Climate change affects different German regions and economic sectors to varying degrees. Therefore private as well as institutional actors face varying challenges in order to adequately adjust to global warming. Meanwhile, economic research on the costs of climate change mitigation has been broadly established. However, research studying the economic effects of adapting to climate change has focused so far either on highly aggregated spatial and institutional scales or it has concentrated on particular economic sectors, e.g. coastal protection or agriculture. The project “Economics of Climate Change Adaptation” addresses these issues with a comprehensive perspective at different scale levels.
The project aimed to assess possible economic consequences of climate change and alternative adaptation strategies for Germany and for certain focus regions (one coastal and one riverine region) by means of economic modelling. New insights into the distribution of costs and the benefits of climate adaptation have been gained and institutional conditions of the adaptation process have been examined.
The project provided thus economic data for the further development of the German Strategy for Adaptation to Climate Change. Moreover, institutions enabling climate adaptation policies were investigated. In brief, the triad consisting of economic modelling, cost-benefit analysis and institutional analysis provided insights in adaptation policy focusing on diverse economic sectors and different scale levels: from regional case studies to a national level.

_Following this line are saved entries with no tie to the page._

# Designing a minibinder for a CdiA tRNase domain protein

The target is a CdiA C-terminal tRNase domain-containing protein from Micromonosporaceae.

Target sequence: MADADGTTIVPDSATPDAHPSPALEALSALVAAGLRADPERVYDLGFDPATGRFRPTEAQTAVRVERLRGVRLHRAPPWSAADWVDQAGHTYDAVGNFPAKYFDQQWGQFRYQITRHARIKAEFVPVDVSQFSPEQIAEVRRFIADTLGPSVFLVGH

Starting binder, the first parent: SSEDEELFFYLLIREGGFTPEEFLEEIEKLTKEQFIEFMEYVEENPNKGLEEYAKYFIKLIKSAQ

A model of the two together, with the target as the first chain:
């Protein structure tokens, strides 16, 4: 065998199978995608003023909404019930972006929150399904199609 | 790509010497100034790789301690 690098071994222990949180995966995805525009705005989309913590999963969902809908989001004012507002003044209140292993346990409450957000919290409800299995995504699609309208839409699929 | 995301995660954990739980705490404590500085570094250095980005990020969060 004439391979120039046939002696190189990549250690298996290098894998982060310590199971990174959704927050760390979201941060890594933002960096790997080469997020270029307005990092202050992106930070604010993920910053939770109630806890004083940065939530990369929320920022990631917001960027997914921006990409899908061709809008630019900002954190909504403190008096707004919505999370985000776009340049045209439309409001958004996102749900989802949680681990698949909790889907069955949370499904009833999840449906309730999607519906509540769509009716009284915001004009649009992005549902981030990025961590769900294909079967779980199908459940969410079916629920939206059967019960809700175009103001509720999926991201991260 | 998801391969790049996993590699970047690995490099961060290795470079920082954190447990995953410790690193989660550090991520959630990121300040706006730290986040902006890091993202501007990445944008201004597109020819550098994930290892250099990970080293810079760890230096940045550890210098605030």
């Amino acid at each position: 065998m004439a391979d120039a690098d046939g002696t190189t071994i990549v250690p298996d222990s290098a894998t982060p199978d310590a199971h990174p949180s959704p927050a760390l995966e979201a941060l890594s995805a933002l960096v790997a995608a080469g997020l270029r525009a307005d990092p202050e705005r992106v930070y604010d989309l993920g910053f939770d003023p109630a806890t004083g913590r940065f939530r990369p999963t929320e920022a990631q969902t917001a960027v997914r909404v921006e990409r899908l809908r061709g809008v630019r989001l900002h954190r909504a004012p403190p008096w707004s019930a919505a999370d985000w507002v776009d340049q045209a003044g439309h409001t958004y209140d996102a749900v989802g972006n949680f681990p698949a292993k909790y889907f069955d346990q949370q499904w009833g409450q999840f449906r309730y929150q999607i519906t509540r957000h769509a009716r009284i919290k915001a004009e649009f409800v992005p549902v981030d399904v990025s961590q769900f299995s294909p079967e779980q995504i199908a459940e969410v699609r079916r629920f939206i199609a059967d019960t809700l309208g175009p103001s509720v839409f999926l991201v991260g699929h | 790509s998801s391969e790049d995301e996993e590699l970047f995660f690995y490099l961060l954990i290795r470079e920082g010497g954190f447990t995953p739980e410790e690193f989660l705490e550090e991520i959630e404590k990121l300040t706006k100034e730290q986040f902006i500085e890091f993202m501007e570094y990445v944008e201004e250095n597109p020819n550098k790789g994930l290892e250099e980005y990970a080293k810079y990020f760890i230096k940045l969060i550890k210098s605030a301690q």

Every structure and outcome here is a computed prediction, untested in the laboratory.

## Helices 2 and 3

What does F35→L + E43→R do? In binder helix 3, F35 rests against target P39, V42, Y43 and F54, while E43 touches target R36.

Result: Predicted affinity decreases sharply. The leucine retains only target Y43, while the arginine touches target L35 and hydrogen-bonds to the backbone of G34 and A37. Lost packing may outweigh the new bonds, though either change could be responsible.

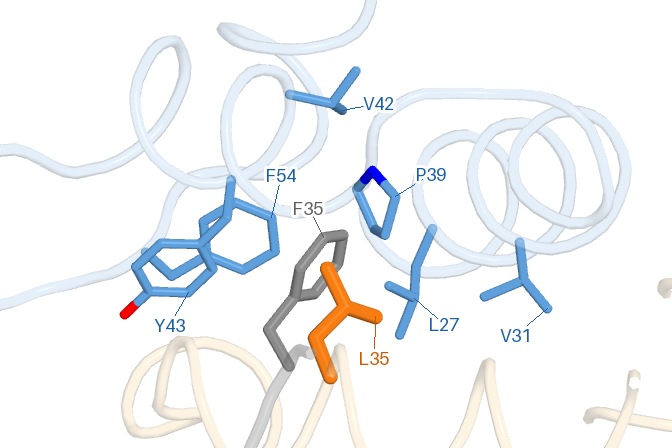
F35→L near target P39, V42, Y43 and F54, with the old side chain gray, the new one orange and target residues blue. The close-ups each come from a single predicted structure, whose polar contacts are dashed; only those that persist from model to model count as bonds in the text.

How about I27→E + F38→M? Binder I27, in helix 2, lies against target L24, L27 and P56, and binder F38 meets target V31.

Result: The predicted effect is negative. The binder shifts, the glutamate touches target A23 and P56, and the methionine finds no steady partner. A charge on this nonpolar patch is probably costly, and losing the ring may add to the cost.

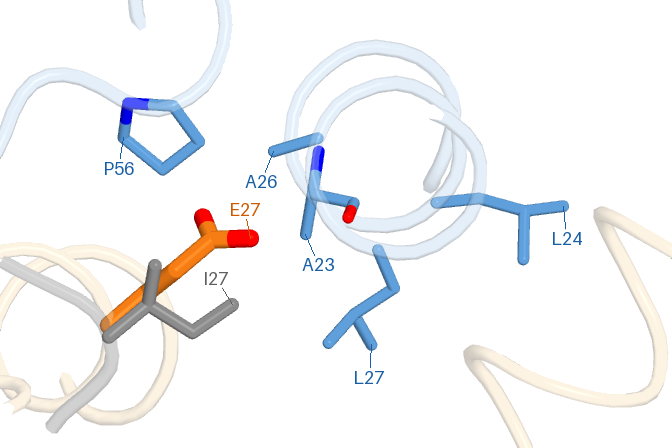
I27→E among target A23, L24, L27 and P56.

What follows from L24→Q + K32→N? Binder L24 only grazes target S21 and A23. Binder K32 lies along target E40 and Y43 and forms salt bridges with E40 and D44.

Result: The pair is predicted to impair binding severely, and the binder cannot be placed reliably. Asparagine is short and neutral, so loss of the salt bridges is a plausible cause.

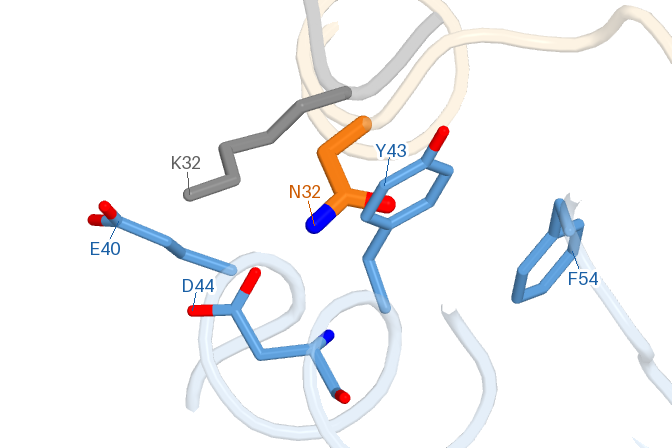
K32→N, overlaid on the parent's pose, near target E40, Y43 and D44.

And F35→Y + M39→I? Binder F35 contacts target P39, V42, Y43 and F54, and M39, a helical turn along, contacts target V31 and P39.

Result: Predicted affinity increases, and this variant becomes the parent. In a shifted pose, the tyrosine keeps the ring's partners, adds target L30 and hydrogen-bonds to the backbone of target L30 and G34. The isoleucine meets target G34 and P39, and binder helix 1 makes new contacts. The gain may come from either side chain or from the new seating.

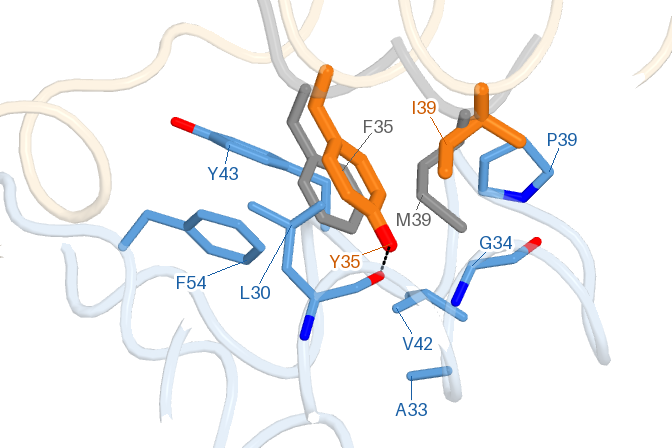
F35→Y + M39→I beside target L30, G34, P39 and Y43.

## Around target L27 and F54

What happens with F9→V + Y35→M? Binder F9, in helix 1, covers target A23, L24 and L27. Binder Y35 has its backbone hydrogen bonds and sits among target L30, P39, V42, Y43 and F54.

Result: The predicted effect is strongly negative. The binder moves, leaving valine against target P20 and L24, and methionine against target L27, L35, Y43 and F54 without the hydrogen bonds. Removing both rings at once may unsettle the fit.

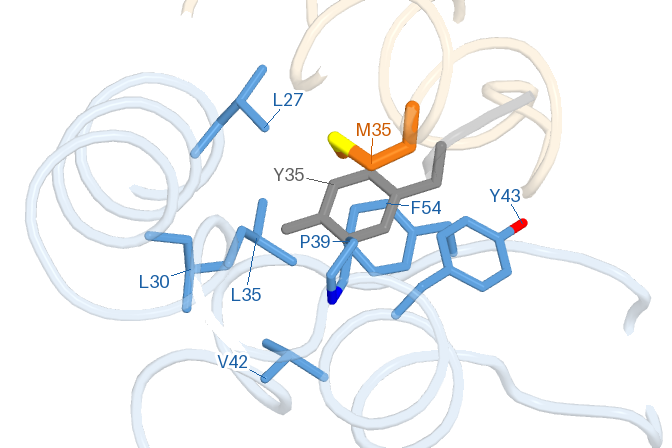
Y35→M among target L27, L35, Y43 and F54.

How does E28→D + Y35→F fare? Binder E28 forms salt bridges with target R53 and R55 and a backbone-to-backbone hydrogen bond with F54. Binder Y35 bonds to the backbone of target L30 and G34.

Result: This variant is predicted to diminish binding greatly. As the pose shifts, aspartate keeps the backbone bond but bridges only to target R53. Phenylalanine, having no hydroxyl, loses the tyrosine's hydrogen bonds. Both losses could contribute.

Beside the policy oriented research the project’s objective lied also in an extension of economic methods and an integration of three different economic approaches: firstly by extending the economic modelling methodologies, secondly by an application of institutional economics to climate adaptation policy and finally by an extension of cost-benefit analysis by innovative valuation approaches. Last but not least the project intended to deepen economic research by an integration of the macroeconomic modelling, institutional economics and valuation theories.